_Recorded data_.
-- -- --
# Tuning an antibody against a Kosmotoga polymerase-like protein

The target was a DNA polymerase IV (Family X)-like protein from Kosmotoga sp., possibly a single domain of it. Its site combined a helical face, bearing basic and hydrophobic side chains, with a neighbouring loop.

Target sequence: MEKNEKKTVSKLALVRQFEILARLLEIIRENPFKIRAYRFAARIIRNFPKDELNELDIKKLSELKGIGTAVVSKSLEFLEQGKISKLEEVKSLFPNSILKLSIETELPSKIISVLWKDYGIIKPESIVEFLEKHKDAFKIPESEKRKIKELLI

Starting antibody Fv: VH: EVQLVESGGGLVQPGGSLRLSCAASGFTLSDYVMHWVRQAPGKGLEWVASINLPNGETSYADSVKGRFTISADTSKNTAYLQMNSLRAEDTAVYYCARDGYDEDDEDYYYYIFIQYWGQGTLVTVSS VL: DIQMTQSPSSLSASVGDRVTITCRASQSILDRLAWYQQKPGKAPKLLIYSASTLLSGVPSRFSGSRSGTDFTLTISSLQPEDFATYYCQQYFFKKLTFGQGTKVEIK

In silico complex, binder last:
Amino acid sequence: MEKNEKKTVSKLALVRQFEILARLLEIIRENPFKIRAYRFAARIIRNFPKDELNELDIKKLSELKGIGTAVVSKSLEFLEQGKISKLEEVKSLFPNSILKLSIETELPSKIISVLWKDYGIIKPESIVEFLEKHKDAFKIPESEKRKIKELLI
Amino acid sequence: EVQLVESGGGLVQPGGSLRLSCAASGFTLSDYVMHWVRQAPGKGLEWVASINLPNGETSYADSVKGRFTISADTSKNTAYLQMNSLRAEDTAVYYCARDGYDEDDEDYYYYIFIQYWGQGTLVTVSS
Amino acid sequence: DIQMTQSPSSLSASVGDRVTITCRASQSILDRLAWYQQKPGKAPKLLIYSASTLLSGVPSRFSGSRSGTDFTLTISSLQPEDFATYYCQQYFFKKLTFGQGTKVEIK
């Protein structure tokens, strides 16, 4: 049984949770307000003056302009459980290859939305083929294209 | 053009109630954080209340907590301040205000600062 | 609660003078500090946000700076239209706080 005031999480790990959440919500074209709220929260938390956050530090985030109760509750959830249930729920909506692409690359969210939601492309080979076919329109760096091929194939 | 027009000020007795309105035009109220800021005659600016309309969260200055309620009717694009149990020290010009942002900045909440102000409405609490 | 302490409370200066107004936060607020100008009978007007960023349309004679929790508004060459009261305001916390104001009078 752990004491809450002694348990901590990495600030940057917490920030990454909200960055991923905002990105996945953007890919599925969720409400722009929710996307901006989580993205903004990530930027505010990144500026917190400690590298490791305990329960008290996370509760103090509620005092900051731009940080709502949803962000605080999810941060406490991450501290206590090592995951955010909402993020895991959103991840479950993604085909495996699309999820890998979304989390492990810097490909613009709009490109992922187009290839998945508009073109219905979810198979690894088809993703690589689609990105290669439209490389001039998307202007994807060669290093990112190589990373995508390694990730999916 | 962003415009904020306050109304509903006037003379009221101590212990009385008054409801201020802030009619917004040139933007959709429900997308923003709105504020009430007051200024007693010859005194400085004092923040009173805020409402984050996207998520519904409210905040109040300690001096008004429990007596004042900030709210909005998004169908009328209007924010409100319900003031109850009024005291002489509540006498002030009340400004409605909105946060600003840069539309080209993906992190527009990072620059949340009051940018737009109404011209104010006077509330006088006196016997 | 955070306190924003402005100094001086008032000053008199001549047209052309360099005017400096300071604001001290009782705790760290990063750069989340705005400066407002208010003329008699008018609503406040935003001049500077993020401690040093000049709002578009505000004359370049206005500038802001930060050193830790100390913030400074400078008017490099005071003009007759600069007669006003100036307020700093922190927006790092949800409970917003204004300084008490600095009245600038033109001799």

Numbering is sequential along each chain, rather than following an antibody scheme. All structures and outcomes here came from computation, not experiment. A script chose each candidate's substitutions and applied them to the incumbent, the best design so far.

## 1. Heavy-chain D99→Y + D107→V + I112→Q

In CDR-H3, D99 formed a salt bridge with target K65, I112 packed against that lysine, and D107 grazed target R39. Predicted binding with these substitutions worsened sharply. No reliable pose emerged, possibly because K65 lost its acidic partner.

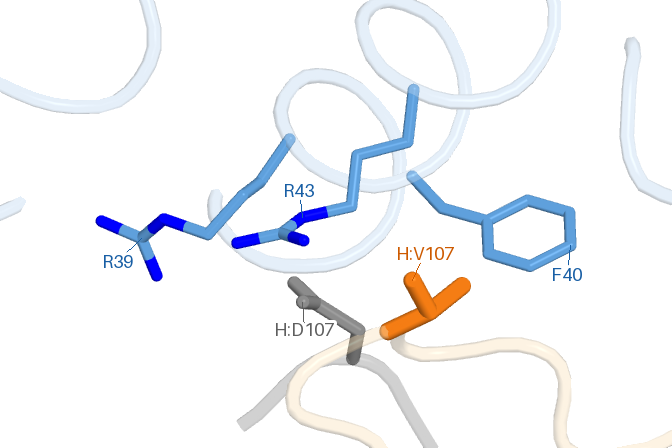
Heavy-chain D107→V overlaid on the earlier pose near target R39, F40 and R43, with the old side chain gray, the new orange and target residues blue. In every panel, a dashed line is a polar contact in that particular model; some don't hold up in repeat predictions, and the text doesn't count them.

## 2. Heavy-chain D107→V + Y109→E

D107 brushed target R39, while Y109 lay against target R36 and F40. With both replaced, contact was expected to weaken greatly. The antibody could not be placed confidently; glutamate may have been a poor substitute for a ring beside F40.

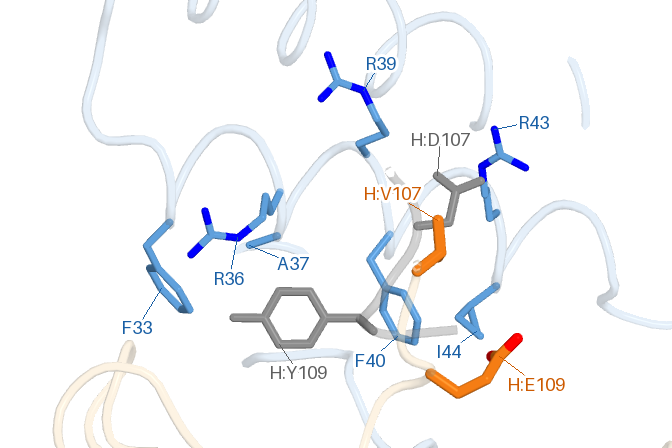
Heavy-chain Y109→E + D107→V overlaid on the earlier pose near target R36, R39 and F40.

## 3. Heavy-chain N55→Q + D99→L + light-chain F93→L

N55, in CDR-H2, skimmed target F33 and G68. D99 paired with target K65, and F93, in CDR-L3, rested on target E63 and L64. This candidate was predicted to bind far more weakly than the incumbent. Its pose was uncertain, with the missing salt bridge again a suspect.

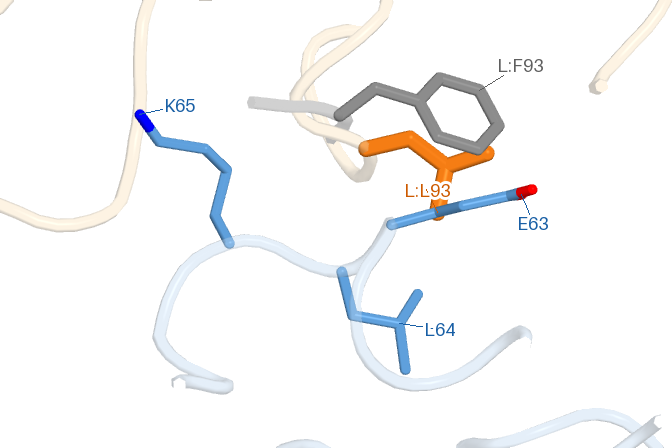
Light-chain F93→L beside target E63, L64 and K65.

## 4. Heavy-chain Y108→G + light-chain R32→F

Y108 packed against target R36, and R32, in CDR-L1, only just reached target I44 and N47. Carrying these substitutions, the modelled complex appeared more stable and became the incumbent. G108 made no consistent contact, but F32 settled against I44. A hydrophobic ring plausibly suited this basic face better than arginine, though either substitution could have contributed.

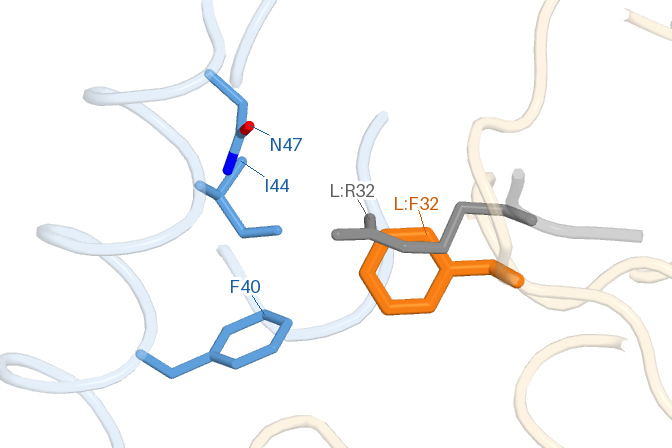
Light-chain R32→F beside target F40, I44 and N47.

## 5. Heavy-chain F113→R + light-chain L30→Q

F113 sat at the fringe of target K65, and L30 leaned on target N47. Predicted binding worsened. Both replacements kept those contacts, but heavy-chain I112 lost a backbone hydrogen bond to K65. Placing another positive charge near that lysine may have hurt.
-- -- --
_Aim of the task_. Taking the line with "## 1. Heavy-chain D99→Y + D107→V + I112→Q" as the first and the line with "In CDR-H3, D99" as the last, retype that stretch of the data above exactly, with no other lines.

_Exercise result_.
## 1. Heavy-chain D99→Y + D107→V + I112→Q

In CDR-H3, D99 formed a salt bridge with target K65, I112 packed against that lysine, and D107 grazed target R39. Predicted binding with these substitutions worsened sharply. No reliable pose emerged, possibly because K65 lost its acidic partner.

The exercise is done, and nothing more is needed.